- _Material supplied_
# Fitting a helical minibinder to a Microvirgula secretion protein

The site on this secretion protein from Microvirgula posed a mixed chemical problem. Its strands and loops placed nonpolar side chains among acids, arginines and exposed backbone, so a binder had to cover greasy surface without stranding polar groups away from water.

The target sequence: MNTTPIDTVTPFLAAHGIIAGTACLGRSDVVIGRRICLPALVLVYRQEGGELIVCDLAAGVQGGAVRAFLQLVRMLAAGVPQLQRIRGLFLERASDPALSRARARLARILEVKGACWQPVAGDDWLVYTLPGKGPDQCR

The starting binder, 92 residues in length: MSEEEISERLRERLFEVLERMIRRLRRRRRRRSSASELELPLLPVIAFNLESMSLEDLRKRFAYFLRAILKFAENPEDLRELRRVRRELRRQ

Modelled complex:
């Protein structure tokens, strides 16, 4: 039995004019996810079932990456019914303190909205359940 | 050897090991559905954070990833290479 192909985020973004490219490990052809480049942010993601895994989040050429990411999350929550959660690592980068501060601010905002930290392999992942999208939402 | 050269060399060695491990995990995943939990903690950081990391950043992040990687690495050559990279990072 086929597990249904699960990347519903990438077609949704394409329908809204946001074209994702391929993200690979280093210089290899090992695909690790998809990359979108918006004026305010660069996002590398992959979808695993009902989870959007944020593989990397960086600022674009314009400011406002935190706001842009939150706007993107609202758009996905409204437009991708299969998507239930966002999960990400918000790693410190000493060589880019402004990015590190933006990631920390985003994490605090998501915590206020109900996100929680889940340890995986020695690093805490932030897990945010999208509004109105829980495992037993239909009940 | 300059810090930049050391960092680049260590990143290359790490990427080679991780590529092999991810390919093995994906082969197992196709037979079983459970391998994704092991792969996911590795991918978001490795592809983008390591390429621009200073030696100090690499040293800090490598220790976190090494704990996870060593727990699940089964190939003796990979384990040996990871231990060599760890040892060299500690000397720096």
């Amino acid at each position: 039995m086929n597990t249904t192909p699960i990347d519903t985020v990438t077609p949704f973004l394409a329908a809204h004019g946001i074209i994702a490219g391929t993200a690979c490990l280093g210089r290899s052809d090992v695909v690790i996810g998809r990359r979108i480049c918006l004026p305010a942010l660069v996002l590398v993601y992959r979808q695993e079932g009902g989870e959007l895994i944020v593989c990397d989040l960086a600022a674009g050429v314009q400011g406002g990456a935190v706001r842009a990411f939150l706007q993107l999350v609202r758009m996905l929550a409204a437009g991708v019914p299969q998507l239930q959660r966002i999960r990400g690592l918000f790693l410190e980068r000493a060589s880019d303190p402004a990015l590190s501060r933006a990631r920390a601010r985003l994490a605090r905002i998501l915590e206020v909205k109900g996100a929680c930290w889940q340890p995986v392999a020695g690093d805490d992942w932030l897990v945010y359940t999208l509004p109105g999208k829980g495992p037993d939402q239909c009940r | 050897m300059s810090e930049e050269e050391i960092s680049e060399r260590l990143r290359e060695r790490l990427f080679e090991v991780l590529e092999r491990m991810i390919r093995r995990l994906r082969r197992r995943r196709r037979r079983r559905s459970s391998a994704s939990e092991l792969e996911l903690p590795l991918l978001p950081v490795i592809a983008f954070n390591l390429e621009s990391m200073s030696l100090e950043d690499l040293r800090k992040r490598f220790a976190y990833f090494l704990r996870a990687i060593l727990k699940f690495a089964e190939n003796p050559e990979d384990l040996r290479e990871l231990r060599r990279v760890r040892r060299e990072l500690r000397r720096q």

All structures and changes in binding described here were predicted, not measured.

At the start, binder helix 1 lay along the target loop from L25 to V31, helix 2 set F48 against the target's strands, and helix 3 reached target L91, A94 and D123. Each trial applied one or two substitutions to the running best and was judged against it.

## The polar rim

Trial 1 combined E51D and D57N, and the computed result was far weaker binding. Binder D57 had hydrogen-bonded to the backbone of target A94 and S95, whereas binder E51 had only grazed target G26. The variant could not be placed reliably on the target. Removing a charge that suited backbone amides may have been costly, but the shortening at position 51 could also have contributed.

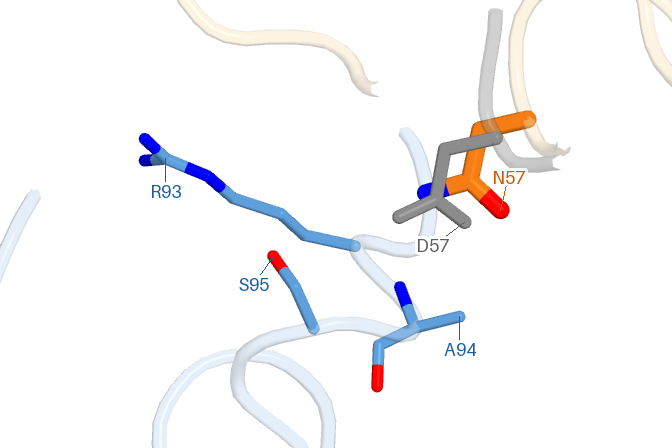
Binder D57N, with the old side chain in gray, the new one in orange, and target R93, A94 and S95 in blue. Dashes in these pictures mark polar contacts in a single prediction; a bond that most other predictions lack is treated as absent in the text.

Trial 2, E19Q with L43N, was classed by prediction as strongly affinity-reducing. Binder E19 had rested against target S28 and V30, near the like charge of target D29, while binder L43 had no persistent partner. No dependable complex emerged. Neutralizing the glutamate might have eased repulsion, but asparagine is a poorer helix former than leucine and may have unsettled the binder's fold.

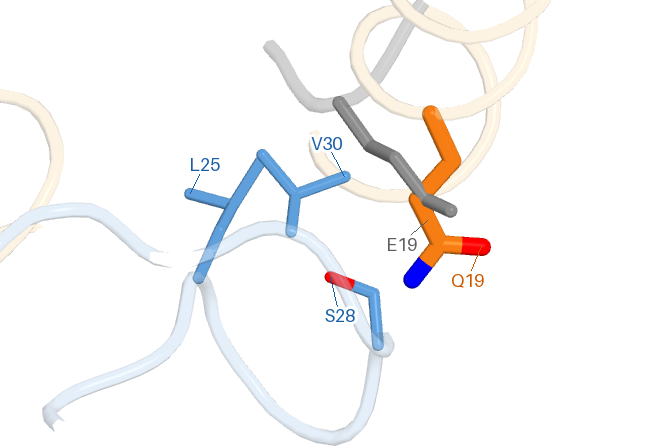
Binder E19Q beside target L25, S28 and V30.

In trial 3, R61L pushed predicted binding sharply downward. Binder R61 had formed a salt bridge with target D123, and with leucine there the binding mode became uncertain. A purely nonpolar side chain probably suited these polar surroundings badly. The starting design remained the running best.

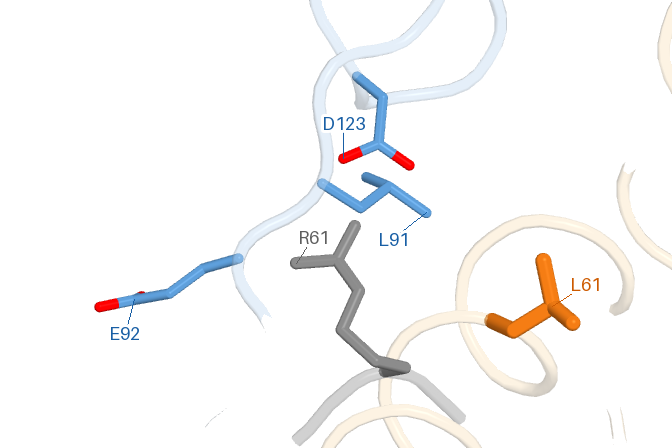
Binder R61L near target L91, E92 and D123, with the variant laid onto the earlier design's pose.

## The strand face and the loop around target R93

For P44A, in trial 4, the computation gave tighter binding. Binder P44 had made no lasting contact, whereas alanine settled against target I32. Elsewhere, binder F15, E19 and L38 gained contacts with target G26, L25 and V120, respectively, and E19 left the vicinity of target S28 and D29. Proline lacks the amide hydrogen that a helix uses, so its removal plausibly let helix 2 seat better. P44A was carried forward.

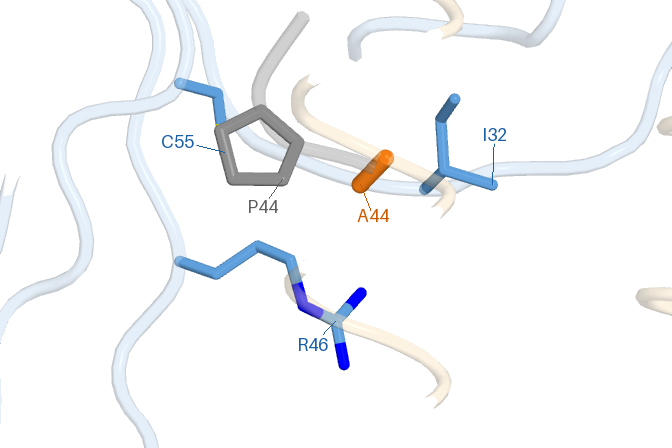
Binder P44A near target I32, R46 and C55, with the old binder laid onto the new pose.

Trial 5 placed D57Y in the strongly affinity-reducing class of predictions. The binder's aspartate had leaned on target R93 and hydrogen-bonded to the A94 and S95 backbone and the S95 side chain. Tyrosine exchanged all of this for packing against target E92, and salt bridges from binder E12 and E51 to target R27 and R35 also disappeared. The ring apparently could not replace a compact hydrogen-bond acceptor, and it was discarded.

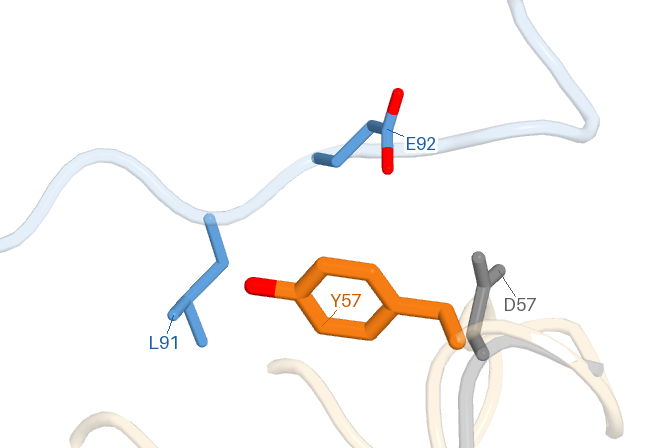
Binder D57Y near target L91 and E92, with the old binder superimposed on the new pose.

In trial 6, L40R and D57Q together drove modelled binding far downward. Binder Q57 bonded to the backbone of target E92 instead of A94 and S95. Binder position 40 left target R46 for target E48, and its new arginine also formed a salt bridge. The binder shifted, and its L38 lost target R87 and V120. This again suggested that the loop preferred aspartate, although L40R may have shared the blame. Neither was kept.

- _Task statement_
Respond with nothing but the number of lines in the entries that contain the string "formed".

- _Answer for the task_
2